(Collection entries)
•••
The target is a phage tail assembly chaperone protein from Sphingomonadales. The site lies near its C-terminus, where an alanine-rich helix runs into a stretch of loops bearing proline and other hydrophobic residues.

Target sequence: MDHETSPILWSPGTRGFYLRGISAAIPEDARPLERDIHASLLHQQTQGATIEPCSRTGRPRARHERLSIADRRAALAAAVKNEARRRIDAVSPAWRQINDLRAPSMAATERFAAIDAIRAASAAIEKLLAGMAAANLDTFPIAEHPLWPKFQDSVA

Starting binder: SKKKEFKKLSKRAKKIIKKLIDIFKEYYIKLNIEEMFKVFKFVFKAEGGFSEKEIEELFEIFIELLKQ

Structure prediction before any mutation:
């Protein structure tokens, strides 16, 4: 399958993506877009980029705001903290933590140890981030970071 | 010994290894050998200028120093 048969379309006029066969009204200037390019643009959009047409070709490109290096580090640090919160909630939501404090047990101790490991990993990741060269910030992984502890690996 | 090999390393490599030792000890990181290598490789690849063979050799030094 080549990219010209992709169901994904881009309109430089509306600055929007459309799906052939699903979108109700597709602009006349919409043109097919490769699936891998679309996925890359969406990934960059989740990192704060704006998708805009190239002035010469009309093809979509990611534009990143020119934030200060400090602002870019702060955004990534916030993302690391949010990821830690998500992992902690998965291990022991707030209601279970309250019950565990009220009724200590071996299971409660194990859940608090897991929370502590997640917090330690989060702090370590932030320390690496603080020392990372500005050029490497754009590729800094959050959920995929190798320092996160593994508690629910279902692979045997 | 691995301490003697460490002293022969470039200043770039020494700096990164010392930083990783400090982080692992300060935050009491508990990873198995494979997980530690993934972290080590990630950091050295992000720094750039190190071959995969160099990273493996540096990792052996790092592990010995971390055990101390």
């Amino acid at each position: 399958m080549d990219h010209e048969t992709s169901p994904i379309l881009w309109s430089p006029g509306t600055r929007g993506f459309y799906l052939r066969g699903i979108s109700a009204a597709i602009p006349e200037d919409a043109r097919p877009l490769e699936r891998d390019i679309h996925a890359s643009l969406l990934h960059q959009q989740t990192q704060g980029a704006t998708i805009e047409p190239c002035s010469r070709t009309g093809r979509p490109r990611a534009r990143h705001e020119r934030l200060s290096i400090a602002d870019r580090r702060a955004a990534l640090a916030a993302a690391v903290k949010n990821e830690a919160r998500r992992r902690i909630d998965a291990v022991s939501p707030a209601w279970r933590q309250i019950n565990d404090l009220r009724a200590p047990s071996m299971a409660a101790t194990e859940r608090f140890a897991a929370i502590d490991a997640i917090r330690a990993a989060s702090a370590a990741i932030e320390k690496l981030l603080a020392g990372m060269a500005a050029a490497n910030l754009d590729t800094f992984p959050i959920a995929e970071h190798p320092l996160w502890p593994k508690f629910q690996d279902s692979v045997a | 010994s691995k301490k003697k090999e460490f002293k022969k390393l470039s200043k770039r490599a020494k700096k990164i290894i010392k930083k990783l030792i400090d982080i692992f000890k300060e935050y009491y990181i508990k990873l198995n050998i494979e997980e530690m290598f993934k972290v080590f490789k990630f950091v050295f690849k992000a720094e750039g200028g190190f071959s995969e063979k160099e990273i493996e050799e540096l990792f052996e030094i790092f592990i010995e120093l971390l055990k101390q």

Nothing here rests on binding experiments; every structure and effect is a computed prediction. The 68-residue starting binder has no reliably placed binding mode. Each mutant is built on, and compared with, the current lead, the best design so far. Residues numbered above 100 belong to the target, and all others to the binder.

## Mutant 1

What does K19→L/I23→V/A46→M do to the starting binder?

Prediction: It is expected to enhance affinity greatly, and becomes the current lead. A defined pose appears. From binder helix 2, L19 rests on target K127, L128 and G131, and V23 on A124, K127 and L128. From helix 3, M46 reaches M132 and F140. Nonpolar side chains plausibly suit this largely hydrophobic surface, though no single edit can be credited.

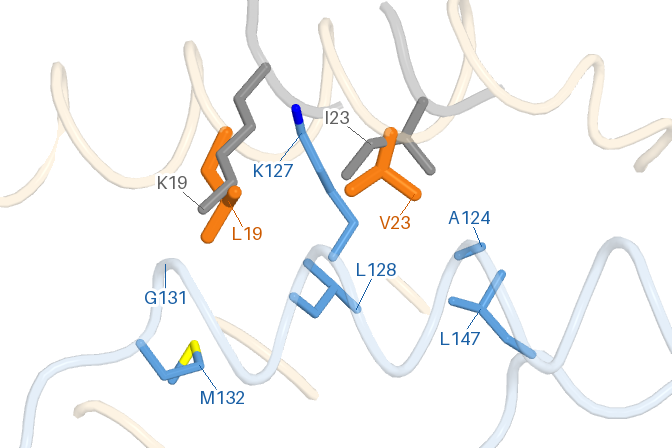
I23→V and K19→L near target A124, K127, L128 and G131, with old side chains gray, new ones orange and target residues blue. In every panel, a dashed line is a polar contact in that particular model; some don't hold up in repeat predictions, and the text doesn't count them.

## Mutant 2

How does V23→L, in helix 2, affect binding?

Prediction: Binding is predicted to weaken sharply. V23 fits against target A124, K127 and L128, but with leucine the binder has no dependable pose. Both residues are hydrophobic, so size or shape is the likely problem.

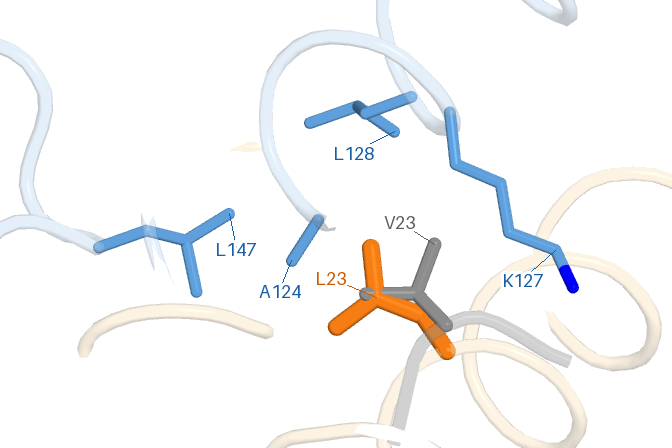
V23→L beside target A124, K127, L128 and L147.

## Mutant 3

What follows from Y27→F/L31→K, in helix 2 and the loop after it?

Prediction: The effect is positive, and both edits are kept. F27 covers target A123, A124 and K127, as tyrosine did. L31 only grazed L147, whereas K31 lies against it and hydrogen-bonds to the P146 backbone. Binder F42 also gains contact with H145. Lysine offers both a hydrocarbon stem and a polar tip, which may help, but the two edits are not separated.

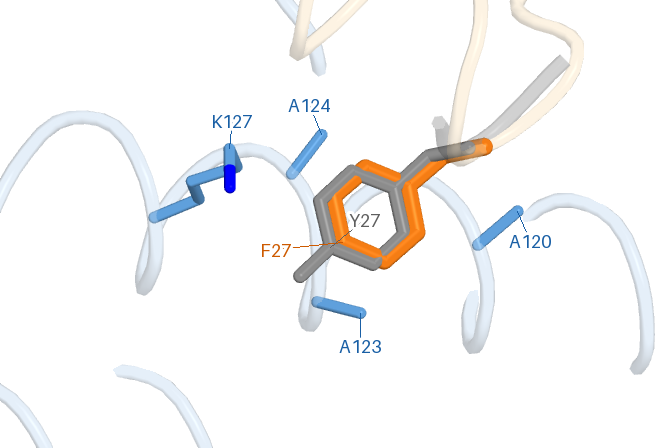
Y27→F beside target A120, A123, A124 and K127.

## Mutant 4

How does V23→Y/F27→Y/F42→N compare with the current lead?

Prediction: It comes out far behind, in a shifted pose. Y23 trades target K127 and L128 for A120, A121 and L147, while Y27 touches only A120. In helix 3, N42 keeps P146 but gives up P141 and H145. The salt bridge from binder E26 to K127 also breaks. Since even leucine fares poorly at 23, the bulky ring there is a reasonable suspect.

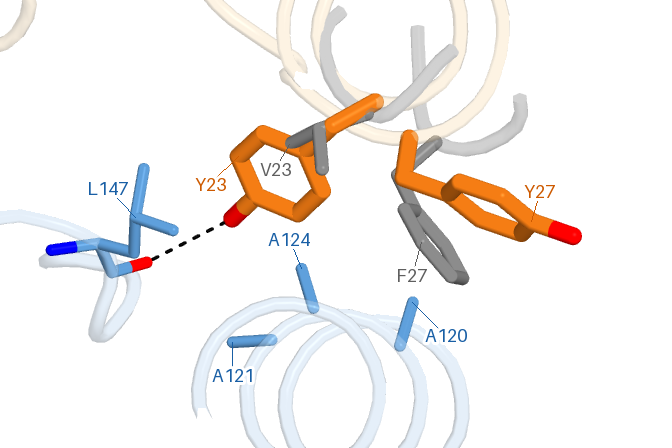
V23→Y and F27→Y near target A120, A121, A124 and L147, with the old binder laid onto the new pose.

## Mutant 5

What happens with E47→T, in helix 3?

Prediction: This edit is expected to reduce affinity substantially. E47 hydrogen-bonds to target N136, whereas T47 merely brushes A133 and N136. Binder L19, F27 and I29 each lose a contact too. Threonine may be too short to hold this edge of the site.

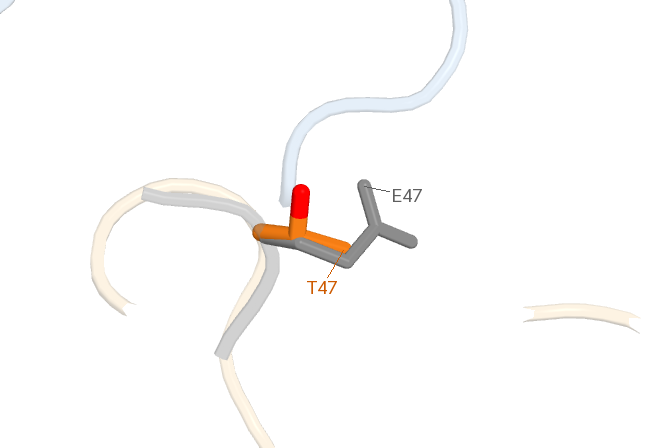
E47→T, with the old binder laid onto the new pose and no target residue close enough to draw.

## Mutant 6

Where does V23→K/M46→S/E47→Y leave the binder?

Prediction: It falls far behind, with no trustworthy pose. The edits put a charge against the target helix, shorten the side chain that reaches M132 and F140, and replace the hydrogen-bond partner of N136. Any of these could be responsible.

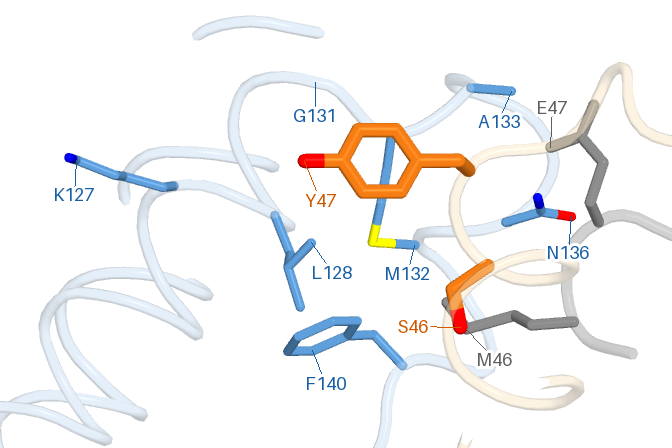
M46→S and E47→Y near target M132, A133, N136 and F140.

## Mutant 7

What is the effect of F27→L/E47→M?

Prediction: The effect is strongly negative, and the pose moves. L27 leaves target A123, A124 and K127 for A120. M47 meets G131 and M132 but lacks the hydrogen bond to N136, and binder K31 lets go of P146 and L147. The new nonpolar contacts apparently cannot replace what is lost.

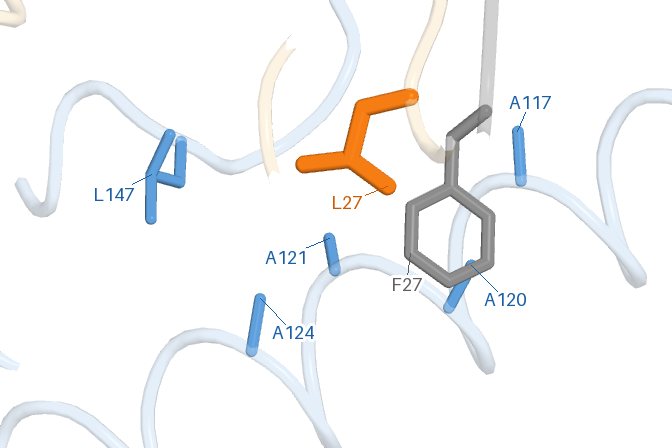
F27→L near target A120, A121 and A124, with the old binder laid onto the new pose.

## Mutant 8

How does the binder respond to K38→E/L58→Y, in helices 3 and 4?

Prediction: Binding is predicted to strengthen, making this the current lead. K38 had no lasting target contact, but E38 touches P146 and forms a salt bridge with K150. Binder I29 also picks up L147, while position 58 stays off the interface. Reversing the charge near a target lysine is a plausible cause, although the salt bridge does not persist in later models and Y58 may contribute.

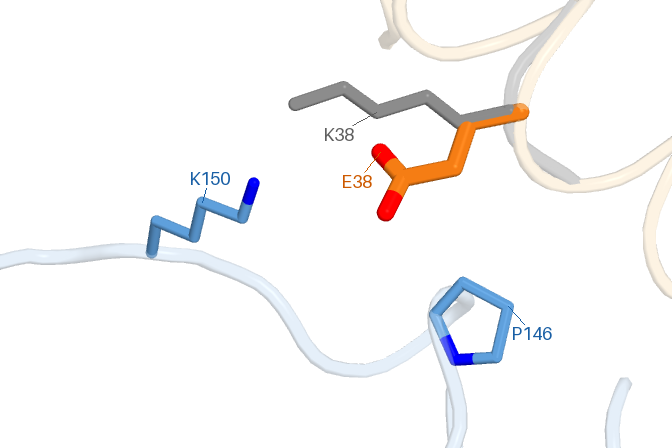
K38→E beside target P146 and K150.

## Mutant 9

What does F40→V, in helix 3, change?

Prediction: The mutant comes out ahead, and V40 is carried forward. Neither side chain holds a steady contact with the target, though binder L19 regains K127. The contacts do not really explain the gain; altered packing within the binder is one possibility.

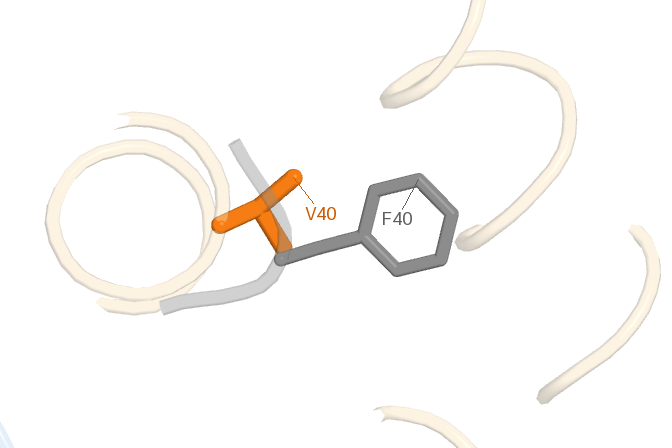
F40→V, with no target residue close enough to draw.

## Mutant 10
•••
The answer must be a single number: how many lines in the data above contain the string "beside".

THE COMPLETED TASK
3